ABSTRACT: The rapid and accurate establishment of the intrinsic relationship of material composition, process, microstructure and properties is the basis of material performance improvement, quality control and material design. Machine learning technology recently has made significant progress in the analysis and mining of structural data. At the same time, for the quantitative analysis of material organization structure presented by unstructured image data, the deep learning technology represented by convolutional neural network has been widely used. Taking Fig. 1 as an example, the algorithm needs to extract and separate each grain accurately to provide support for subsequent analysis of geometric and topological information of grains. However, the grains have similar appearance and complex shape. Due to its similar appearance of each grain, the traditional image segmentation method based on color or threshold is difficult to separate the grain by grain. To solve the above problems, the contributions of this work are: 1) we present a shape aware based deep convolution network, which can lead the convolutional neural network to pay more attention to the shape information in the training process, so as to obtain more accurate image segmentation results; 2) We summarize and discuss the evaluation metrics for image segmentation, and analyze different segmentation algorithms and typical noises through experiments. Finally, the advantages and applicability of various evaluation methods are compared and discussed; 3) We develop an image segmentation software based on deep learning, and propose the design principles of the software for material microscopic image analysis.

 

Figure 1. Image segmentation task of polycrystalline grain structure.

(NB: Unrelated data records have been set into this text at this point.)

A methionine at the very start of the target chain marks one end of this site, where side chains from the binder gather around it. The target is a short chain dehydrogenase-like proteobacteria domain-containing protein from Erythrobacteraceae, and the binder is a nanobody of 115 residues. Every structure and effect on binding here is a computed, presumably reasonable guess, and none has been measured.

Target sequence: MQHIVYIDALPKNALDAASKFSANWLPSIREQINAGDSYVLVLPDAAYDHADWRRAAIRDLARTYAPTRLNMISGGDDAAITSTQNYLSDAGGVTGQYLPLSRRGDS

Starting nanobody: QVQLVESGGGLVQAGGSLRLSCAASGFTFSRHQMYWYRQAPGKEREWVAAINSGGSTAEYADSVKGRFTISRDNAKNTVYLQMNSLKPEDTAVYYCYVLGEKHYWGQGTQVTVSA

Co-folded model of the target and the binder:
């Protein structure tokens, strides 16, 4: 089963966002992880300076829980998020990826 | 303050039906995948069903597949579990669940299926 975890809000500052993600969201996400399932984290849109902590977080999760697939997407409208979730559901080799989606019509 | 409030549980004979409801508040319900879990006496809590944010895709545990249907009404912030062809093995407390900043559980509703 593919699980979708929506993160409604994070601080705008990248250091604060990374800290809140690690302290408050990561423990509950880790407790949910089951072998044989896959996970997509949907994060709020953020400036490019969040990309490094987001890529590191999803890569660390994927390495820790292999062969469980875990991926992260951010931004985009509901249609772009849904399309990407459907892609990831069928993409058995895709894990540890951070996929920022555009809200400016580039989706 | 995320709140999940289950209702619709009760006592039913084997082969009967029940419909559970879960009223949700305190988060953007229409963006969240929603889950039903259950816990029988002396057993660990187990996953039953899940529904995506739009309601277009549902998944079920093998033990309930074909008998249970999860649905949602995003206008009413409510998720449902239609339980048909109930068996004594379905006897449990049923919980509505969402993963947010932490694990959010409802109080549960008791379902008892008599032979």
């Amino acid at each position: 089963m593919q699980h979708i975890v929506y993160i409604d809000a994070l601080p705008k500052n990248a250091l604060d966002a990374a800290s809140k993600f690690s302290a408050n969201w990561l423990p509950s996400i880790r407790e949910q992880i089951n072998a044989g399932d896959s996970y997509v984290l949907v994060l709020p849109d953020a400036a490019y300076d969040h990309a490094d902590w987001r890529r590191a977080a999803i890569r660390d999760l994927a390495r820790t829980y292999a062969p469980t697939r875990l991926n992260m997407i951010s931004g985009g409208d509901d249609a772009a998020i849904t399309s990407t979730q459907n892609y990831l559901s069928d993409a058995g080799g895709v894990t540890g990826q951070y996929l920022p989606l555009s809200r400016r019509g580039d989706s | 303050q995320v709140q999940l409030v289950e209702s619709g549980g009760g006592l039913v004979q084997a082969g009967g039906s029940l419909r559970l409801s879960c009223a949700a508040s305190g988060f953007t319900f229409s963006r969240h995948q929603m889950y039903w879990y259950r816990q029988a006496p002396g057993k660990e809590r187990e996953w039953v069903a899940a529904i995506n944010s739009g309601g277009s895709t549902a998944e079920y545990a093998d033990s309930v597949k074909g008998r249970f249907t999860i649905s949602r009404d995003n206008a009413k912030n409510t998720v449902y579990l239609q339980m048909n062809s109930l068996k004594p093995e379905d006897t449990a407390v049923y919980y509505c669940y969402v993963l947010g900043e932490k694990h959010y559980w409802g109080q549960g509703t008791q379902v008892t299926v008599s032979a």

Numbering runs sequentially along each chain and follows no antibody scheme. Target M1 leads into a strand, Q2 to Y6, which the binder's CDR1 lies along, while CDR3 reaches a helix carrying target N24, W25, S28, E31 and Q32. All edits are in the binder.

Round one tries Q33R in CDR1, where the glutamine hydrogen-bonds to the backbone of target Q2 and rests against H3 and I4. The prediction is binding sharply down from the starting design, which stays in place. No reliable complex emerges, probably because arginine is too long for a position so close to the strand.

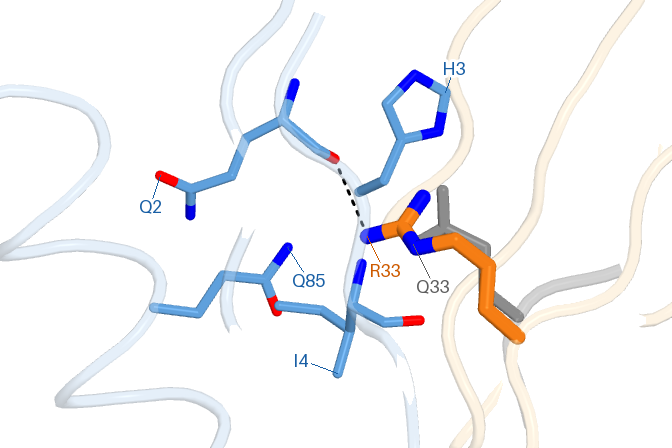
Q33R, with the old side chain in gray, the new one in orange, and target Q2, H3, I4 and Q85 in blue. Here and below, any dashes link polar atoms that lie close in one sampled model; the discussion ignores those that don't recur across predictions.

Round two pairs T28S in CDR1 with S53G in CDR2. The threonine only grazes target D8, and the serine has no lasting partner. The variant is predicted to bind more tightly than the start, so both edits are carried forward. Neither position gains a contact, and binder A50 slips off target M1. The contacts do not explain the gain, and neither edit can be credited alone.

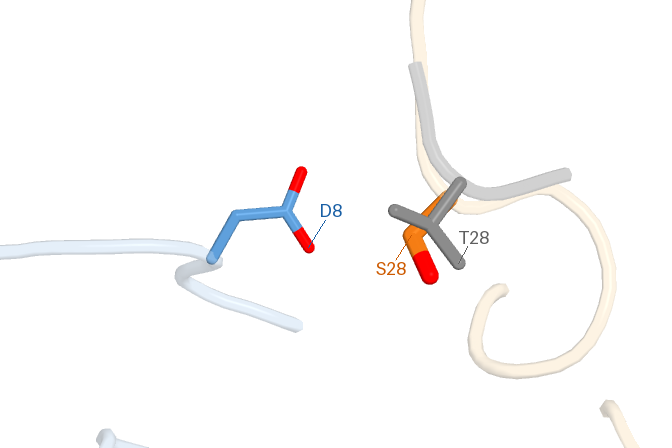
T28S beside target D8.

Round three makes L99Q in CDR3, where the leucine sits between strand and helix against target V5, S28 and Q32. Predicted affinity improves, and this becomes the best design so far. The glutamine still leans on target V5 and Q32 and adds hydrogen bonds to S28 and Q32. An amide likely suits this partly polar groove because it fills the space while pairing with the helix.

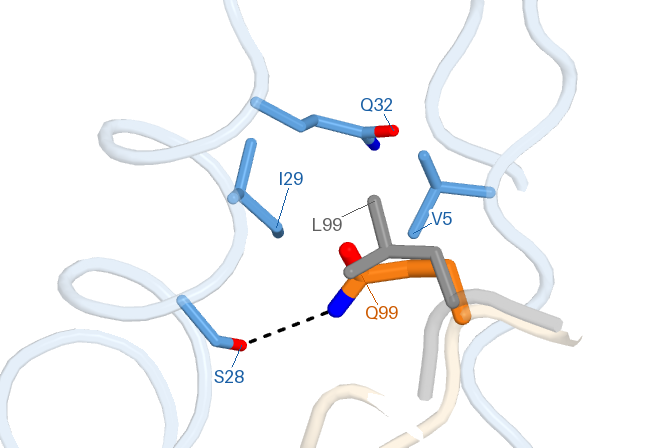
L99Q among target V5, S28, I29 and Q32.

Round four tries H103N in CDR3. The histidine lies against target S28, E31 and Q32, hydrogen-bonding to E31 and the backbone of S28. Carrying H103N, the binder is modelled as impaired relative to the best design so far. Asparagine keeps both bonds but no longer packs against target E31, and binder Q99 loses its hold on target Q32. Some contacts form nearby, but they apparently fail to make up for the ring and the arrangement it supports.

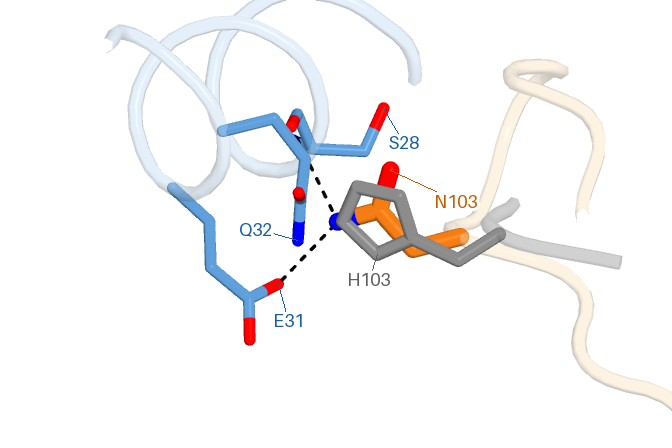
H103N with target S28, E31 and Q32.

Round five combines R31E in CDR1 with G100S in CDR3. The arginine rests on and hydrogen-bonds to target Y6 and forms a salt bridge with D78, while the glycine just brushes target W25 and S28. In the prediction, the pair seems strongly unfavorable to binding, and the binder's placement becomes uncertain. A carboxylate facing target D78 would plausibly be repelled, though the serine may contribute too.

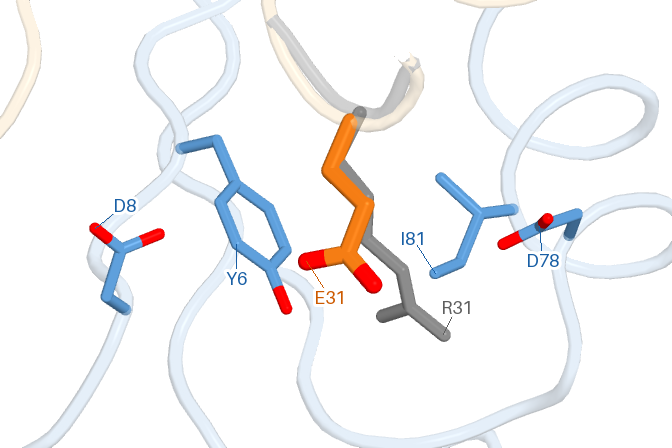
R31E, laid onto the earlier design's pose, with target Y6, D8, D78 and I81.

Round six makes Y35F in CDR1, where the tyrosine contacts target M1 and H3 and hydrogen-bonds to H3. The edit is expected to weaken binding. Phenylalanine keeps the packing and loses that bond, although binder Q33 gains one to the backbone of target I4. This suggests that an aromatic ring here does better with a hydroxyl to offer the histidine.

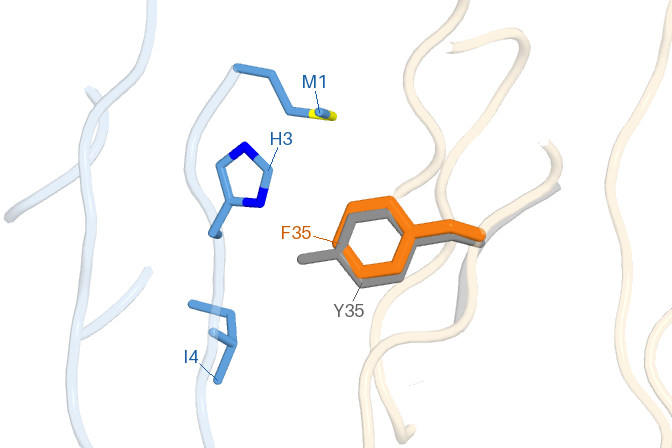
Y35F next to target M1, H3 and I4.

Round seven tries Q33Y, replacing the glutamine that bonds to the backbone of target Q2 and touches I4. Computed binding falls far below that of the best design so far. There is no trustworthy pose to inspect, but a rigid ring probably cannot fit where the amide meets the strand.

Keywords: Material Microscopic Image Analysis; Polycrystalline materials; Deep Learning; Image Segmentation; Objective Function;


Brief Introduction of Speaker
Xiaojuan Ban

Xiaojuan Ban has completed her PhD from University of Science and Technology in Beijing, China. She is the professor and doctoral advisor and has engaged in artificial intelligence and computer vision research for more than 20 years. She won 4 awards of scientific research and teaching at provincial and ministerial level, and published more than 300 papers in the conferences and journals, such as ‘NPJ Computational Materials’, ‘Journal of Microscopy’, ‘Computational Material Science’, ‘Micron’, ‘Chinese Journal of Engineering’, ‘Journal of Software’, and ‘Chinese Journal of Computers’.